GAZETA DO POVO - PR - 15/12
Que a Justiça em nosso país está caprichando em protagonismos midiáticos, não há dúvida. Um exemplo é a data escolhida pelo ministro Joaquim Barbosa para decretar a prisão dos mensaleiros mais ilustres: um feriado no fim de semana. Afinal, era a data da República e o gesto inédito de mandar altos dirigentes políticos do partido dominante para a cadeia tinha uma clara significação republicana. Outros episódios são totalmente desnecessários e banalizam as opiniões de pessoas que deveriam – por uma questão de recato profissional – se reservar para falar “nos autos”, sem correr o risco de más interpretações e manipulações de suas opiniões.
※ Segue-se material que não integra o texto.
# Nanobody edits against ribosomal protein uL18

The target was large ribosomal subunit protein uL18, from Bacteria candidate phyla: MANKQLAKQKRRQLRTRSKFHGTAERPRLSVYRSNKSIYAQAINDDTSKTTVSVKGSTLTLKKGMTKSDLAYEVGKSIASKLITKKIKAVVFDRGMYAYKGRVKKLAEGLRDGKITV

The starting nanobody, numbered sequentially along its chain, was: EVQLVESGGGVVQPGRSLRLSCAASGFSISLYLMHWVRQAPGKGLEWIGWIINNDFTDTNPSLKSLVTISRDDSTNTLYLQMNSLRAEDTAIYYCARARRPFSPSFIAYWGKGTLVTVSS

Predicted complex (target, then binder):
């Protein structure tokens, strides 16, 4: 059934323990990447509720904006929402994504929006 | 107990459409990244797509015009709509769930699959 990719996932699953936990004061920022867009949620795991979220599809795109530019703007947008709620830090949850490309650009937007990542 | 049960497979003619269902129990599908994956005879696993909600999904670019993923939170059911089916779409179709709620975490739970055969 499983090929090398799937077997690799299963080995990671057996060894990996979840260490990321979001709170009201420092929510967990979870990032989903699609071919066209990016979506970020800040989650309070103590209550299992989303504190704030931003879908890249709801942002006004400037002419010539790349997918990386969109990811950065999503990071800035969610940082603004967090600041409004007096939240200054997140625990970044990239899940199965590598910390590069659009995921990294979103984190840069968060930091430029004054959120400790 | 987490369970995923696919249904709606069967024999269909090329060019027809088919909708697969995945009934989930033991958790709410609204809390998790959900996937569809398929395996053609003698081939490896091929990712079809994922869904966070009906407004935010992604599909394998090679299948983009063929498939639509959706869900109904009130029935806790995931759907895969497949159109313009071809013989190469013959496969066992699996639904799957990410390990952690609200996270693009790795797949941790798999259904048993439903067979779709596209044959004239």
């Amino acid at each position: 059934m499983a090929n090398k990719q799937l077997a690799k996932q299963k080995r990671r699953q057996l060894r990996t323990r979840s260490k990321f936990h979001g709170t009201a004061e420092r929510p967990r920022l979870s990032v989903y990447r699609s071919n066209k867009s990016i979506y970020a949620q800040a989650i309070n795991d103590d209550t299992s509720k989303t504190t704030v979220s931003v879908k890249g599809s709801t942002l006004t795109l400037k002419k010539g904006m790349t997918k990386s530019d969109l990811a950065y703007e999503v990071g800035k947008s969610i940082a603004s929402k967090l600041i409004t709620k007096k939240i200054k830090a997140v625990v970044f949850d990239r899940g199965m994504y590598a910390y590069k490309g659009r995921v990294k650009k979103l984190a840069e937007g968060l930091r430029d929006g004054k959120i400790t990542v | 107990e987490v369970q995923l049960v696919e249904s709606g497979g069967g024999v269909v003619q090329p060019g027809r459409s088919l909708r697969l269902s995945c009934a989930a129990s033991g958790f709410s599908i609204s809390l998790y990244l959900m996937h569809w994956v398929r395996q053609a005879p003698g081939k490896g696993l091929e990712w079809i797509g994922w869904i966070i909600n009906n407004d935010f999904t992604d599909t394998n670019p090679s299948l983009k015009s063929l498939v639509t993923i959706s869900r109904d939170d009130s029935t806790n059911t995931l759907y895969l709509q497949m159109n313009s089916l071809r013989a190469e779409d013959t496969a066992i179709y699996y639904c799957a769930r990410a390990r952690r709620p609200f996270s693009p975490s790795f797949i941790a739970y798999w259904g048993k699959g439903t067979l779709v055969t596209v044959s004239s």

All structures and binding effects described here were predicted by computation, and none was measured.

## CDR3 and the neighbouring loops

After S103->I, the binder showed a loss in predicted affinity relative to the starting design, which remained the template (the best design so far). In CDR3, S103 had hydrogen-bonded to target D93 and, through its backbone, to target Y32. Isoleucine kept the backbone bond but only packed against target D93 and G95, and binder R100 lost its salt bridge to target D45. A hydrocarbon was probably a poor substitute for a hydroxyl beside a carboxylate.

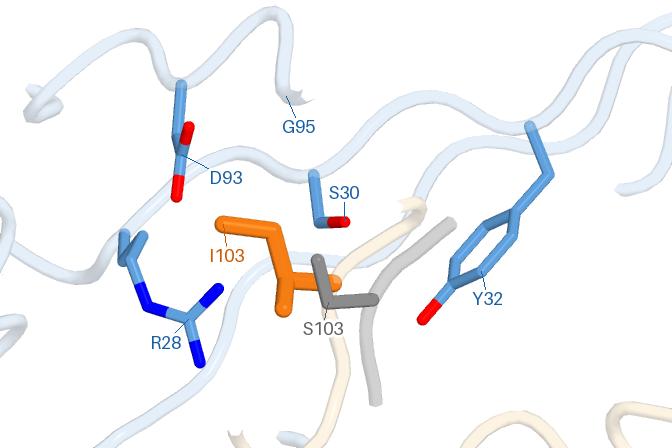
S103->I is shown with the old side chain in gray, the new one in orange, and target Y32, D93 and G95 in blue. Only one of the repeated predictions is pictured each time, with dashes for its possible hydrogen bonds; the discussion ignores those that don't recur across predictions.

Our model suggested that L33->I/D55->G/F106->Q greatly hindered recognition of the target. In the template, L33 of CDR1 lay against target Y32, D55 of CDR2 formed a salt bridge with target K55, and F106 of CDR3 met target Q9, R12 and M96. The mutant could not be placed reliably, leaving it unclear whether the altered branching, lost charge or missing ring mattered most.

Mas essas coisas são apenas gravetos lançados à fogueira das vaidades.
Ainda no caso do mensalão, os protestos indignados dos condenados e de seus partidários políticos soam como comparações espúrias e descabidas: os condenados, por exemplo, se declaram presos políticos em um país em pleno exercício das liberdades e garantias civis, tendo sido julgados por juízes majoritariamente indicados por governantes que lhes são simpáticos. Ao mesmo tempo, o deputado João Paulo Cunha, aquele mesmo que mandou a esposa a uma agência bancária em Brasília para arrecadar R$ 50 mil e mentiu declarando que ela havia ido ao banco pagar uma conta de celular, se compara a Nelson Mandela (que não deve ter se dado ao trabalho de se revirar no caixão pelo absurdo da coisa) como vítima de um Estado iníquo. Isso é parte do jus esperneandi e ponto final.
Sério, muito sério mesmo, é o episódio da prisão de dois delegados de polícia pelo orgão investigativo do Ministério Público do Paraná, o Gaeco, por motivos aparentemente injustificáveis. Digo “aparentemente” em benefício da dúvida, pois o Gaeco não se deu ao trabalho de declarar publicamente, com mínima exatidão, a razão de se chegar às 6 da manhã com grande aparato na casa de pessoas que não são criminosos procurados ou na iminência de fuga. A invocação do “segredo de Justiça” e a alegação vaga de que se tratava de “proteger as investigações em curso” tem um inevitável odor de vendetta corporativa.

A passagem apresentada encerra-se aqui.